The inflammatory response to burn is extremely complex, resulting in local tissue damage and deleterious systemic effects in all the organ systems distant from the original wound. Several studies have demonstrated that burn injury is associated with lipid peroxidation, which is an autocatalytic mechanism leading to oxidative destruction of cellular membranes, and their destruction can lead to the production of toxic, reactive metabolites and cell death [3], [4]. A growing body of evidence suggests that the activation of a proinflammatory cascade after major burn is responsible for the development of immune dysfunction, and susceptibility to sepsis and multiple organ failure [1]. In addition to the well-documented role of neutrophils and endothelial cells in oxidative tissue damage or organ failure [5], [6], macrophages are also major producers of pro-inflammatory mediators, and their productive capacity for these mediators, such as prostaglandin E2, reactive nitrogen intermediates, interleukin (IL)-6 and tumor necrosis factor (TNF)-α, is markedly enhanced following thermal injury [7], [8]. There have been several reports indicating that circulating levels of IL-1β, IL-6 and TNF-α are increased in patients with burn injury [9].

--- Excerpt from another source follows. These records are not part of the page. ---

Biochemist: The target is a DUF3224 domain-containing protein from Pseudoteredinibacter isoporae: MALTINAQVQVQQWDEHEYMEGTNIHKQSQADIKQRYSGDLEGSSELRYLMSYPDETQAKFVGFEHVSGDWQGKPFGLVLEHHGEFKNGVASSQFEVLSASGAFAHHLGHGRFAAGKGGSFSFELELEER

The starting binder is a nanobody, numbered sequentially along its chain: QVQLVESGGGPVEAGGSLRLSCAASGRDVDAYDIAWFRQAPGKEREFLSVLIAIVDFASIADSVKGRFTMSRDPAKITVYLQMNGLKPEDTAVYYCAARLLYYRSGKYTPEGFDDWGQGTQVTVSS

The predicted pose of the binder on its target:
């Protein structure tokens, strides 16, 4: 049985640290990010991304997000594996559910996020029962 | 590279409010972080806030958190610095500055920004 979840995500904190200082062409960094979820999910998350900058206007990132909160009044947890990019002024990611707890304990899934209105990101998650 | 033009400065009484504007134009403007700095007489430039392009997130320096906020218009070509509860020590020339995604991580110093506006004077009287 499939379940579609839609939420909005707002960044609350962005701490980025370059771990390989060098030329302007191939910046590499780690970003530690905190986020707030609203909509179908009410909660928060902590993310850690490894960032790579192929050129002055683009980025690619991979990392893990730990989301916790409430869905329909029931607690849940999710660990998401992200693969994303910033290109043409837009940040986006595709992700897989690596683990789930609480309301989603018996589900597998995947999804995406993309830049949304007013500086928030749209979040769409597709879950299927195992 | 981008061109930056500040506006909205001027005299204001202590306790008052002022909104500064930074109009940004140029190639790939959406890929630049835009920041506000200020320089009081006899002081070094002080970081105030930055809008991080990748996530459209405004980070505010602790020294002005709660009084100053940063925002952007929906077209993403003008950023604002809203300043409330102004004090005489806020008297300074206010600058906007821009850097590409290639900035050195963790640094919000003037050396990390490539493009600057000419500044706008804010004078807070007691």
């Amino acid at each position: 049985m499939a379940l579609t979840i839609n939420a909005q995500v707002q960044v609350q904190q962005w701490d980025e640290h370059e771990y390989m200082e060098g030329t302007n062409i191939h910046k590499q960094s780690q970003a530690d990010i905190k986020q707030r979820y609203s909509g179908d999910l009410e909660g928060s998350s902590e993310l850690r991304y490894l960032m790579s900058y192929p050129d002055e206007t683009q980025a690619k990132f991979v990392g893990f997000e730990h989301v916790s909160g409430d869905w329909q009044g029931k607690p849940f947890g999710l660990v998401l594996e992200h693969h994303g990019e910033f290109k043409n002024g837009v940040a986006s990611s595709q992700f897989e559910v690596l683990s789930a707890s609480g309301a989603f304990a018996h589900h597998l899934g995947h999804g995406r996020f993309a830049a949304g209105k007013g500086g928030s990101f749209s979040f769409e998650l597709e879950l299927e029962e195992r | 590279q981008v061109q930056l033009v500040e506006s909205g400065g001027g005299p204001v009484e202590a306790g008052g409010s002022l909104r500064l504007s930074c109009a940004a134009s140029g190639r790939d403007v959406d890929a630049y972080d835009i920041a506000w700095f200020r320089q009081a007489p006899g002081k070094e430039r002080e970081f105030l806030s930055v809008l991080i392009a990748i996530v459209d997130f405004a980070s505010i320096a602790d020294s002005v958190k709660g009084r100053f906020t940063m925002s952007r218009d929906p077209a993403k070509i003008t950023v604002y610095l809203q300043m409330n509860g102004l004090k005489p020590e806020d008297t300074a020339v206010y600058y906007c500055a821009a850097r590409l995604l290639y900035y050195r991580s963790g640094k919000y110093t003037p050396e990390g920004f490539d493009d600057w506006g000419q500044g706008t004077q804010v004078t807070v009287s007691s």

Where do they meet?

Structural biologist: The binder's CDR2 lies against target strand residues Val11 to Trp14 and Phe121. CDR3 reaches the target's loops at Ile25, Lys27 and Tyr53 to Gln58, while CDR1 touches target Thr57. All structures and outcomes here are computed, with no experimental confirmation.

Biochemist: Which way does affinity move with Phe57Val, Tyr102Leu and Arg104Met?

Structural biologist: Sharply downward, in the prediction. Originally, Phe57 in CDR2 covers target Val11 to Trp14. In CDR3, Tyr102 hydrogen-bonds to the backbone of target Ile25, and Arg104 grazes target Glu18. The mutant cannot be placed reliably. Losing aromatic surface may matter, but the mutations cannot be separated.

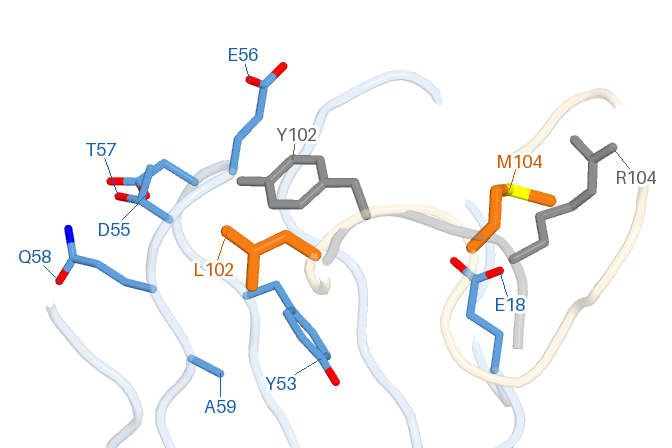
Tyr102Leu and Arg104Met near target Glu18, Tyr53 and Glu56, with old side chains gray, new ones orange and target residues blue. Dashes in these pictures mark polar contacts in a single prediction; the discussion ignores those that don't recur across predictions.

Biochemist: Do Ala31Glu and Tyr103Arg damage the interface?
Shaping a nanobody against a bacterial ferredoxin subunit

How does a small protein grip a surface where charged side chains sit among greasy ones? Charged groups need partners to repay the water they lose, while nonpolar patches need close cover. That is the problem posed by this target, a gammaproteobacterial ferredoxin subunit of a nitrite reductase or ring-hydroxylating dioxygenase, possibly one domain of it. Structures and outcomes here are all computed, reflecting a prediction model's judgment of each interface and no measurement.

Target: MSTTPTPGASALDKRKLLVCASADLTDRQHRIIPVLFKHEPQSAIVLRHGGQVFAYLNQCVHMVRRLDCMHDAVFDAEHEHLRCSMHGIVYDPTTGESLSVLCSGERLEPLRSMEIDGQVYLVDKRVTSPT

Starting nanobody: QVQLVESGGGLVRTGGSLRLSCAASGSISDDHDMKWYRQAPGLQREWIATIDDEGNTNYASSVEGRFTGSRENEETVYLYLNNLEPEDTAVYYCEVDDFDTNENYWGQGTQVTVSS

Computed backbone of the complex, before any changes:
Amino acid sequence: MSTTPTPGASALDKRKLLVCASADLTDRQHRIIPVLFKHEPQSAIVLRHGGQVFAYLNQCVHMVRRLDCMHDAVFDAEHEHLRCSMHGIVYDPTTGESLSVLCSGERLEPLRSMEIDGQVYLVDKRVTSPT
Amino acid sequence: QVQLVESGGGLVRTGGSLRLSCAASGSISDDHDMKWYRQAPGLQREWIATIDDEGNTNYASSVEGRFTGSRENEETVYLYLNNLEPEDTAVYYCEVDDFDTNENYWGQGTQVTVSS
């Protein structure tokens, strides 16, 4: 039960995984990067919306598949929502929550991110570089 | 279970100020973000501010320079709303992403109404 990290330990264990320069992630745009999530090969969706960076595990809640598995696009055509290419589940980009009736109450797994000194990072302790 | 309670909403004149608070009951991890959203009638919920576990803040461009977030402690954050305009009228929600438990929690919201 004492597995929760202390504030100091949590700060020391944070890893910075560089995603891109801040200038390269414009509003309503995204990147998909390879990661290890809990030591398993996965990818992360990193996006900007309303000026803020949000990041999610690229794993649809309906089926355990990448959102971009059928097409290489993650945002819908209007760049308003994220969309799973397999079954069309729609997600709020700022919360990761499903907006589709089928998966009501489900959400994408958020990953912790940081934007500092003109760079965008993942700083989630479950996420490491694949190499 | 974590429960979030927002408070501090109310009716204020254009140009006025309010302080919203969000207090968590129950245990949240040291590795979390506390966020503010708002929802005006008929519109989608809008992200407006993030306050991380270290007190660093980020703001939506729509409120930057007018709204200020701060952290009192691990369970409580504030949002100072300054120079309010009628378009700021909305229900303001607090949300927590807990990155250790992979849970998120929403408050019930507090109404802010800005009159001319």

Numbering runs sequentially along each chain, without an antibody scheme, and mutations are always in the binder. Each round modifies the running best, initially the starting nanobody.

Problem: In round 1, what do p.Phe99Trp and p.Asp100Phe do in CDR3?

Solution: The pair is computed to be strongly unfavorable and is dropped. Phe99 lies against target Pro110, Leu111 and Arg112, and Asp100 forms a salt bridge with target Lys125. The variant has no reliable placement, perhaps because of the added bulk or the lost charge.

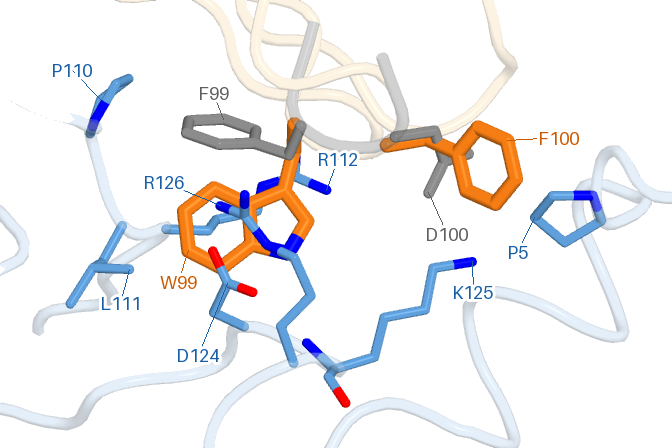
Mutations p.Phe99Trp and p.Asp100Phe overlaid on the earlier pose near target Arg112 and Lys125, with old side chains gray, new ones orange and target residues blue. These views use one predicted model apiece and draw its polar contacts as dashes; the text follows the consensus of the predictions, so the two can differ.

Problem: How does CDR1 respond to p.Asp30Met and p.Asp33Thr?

Leukotrienes, the products generated by the 5-lipoxygenase pathway, are particularly important in inflammation; indeed, leukotrienes increase microvascular permeability and are potent chemotactic agents [10]. There are a number of studies demonstrating the role of leukotrienes as mediators of the gastric damage induced by ethanol or other noxious substances [11], [12]. Cysteinyl leukotrienes, namely leukotrienes C₄, D₄ and E₄ (LTC₄, LTD₄ and LTE₄) are secreted mainly by eosinophils, mast cells, monocytes and macrophages, and they exert a variety of actions which emphasize their importance as pathogenic elements in inflammatory states [13], [14]. A selective reversible cys-leukotriene-1 receptor (LTD₄ receptor) antagonist, montelukast (MK-0476), is used in the treatment of asthma and is reported to reduce eosinophilic inflammation in the airways [15], [16], while leukotriene receptor antagonists or biosynthesis inhibitors have been reported to ameliorate ethanol-induced gastric mucosal damage [11], [17], and experimental colitis [18]. Previous studies in burned patients [19] and experimental studies [20] have shown that the lipoxygenase metabolite LTB4 and cysteinyl leukotrienes are involved in the tissue trauma. However, the potential effect of montelukast in thermal injury-induced multiple organ damage was not studied so far.

Based on these findings, in the present study, the putative protective effect of montelukast against burn-induced skin- and remote organ-injury was examined using biochemical and histopathological approaches, while the functional impairments were monitored by hepatic and renal function tests.